Requirement >>
Your answer should be the lines below from the one with "Side-chain replacements in" to the one with "A phenylalanine near", both included, given again exactly and with nothing added.

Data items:

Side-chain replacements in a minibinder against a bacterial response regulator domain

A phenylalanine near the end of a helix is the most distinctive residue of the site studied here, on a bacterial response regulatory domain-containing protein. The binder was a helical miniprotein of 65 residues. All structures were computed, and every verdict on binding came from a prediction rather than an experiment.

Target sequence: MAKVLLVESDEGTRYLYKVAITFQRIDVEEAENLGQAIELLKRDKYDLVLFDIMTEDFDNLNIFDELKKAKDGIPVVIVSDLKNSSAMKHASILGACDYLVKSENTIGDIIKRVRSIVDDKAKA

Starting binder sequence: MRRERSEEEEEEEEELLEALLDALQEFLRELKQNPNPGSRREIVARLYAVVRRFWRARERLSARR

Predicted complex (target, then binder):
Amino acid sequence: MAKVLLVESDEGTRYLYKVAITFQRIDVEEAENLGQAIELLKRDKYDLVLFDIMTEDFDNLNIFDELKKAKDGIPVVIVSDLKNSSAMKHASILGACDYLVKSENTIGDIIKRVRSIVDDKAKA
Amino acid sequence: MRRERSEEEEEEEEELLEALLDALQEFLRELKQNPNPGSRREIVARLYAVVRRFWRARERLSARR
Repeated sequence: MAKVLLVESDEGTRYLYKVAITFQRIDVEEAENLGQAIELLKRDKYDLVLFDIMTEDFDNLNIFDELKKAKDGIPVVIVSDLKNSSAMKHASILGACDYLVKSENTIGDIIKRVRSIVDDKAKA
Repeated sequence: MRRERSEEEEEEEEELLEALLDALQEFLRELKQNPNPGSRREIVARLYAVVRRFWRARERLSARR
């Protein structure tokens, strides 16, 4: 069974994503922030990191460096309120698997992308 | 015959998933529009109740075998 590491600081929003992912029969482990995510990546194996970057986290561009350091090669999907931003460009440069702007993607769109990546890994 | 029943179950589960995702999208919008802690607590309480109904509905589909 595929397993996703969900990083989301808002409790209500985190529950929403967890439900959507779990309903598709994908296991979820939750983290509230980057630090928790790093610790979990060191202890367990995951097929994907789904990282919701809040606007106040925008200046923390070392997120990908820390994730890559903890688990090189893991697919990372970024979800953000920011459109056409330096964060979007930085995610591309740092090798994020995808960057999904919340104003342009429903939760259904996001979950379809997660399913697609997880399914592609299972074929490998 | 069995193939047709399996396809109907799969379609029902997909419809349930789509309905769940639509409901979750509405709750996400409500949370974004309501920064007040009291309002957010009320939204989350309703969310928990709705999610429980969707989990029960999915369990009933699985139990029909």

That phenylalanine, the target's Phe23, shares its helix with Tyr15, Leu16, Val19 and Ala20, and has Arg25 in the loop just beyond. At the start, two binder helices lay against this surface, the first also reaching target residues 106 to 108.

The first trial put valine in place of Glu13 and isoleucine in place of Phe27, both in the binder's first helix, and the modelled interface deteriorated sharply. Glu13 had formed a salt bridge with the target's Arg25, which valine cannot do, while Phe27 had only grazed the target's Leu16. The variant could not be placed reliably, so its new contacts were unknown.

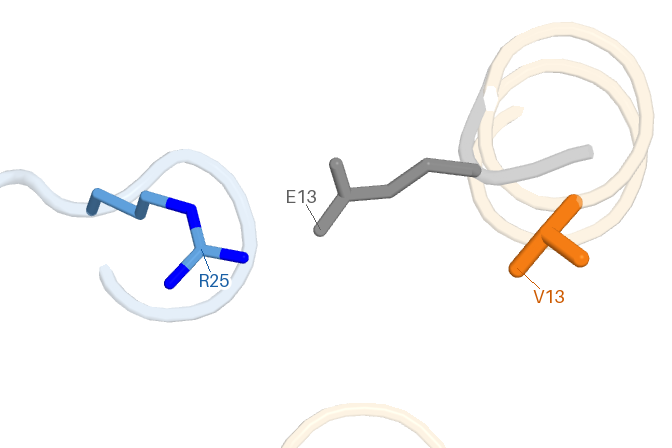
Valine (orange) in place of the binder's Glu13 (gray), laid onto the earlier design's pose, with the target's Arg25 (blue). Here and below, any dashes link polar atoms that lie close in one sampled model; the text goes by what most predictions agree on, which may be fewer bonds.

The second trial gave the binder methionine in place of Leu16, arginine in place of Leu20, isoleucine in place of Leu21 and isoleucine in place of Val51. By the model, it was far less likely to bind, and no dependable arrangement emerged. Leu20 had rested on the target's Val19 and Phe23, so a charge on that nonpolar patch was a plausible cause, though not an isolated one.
...
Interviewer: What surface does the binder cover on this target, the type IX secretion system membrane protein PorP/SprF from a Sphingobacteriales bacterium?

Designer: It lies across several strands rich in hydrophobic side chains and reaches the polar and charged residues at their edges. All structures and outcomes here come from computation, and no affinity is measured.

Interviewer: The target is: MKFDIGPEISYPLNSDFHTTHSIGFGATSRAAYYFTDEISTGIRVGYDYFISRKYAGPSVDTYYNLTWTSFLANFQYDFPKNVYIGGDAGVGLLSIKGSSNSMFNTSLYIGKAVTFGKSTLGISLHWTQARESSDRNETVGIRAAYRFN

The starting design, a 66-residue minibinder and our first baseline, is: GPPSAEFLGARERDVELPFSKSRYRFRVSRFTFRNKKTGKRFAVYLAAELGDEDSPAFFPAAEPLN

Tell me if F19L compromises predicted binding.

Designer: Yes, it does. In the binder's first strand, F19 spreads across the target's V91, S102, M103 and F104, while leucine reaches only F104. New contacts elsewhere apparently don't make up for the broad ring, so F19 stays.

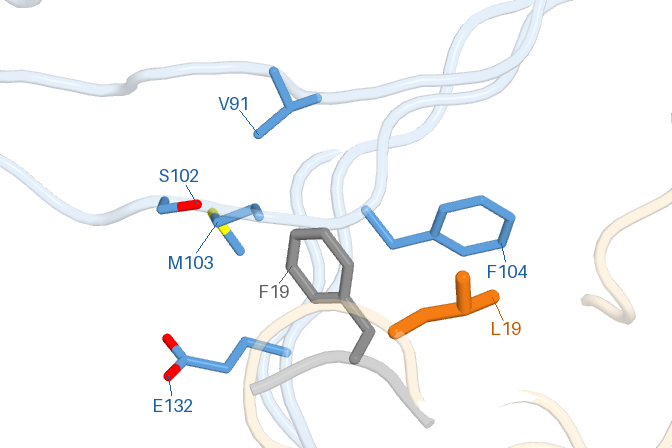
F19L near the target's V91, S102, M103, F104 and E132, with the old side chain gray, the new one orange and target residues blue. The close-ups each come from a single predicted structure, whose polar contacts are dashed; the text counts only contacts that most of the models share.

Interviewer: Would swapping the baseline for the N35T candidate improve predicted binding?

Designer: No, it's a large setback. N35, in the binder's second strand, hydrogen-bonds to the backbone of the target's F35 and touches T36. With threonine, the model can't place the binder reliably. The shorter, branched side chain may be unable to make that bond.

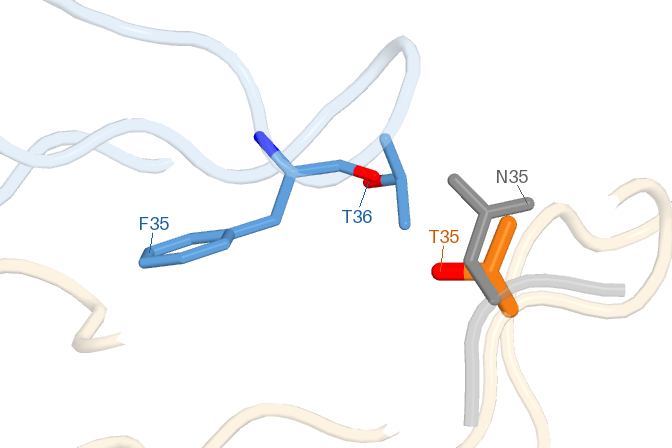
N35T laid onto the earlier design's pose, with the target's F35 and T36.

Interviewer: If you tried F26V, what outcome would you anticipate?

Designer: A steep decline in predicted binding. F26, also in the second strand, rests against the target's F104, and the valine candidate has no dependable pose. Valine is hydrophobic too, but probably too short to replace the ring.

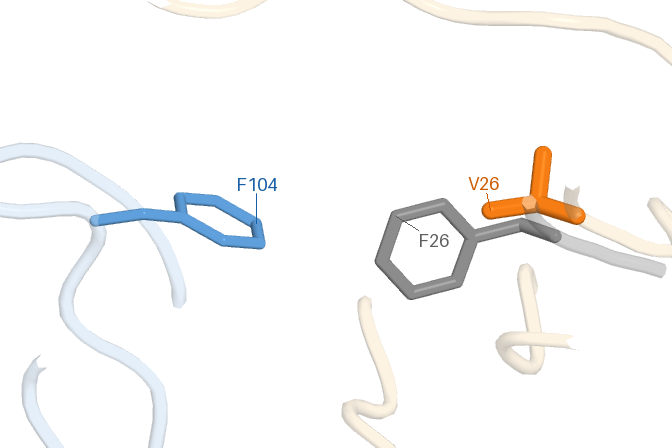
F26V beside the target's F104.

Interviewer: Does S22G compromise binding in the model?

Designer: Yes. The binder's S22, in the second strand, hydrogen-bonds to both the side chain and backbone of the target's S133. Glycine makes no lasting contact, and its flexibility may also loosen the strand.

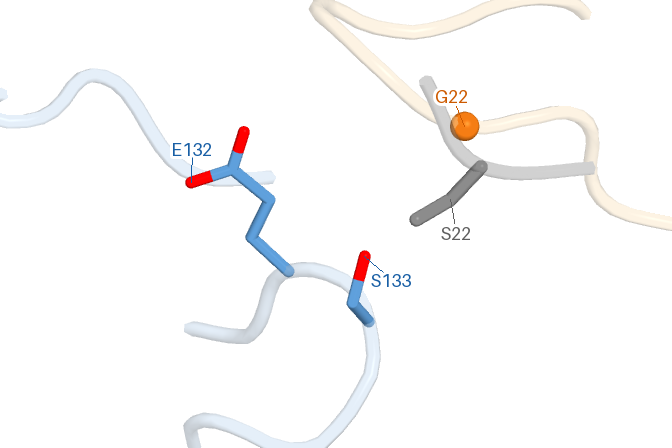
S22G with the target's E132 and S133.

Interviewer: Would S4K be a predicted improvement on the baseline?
--
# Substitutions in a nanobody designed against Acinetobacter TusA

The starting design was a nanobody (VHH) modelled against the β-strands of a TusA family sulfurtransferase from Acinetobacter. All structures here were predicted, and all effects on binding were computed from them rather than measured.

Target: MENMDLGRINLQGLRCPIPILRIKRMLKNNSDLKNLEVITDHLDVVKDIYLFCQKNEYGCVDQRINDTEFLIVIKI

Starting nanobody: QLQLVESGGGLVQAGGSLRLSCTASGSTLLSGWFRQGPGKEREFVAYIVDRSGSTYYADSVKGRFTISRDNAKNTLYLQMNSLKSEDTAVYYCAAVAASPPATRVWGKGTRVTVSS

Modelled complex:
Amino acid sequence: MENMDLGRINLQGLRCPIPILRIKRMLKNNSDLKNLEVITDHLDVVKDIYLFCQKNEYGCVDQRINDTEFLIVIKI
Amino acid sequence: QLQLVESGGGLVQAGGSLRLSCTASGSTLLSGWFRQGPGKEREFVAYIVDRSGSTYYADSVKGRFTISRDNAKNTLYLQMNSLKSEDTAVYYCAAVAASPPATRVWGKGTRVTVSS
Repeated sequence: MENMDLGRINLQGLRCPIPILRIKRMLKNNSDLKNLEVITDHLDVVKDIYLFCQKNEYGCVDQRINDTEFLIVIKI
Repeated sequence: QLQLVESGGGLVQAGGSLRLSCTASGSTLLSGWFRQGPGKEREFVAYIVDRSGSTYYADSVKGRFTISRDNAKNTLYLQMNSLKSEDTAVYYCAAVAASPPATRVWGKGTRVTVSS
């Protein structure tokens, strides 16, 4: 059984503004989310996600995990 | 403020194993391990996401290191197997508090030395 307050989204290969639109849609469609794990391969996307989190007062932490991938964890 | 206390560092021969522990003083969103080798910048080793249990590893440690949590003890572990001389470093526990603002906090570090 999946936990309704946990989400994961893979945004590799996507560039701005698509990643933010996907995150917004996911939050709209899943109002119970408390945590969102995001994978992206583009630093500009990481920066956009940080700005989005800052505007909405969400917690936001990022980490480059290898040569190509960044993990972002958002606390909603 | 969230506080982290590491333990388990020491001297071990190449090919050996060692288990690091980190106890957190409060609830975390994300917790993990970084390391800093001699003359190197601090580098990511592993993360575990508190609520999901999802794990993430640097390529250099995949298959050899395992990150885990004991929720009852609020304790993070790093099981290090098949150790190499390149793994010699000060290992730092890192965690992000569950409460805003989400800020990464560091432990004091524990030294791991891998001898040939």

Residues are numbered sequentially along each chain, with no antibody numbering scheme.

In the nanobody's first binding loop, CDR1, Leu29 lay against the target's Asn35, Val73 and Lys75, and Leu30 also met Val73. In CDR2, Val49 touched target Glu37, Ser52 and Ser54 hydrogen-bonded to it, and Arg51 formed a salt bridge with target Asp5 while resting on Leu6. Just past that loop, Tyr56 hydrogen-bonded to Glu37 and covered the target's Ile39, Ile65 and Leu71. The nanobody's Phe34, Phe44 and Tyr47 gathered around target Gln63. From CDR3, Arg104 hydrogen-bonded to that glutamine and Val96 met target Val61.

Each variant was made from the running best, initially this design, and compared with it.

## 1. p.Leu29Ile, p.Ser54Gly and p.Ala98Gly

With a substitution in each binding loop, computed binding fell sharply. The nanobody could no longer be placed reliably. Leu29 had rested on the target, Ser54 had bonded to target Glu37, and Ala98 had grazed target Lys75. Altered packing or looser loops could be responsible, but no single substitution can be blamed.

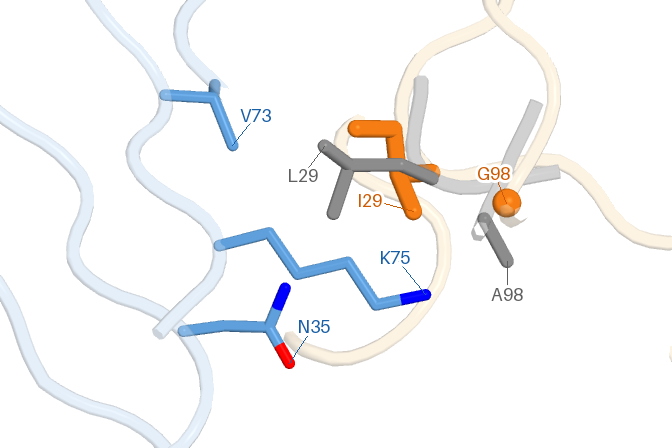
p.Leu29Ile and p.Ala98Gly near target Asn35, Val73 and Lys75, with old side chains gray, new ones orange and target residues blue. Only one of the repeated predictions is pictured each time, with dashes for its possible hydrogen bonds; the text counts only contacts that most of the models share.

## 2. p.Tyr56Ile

Finished task >>
Side-chain replacements in a minibinder against a bacterial response regulator domain

A phenylalanine near the end of a helix is the most distinctive residue of the site studied here, on a bacterial response regulatory domain-containing protein. The binder was a helical miniprotein of 65 residues. All structures were computed, and every verdict on binding came from a prediction rather than an experiment.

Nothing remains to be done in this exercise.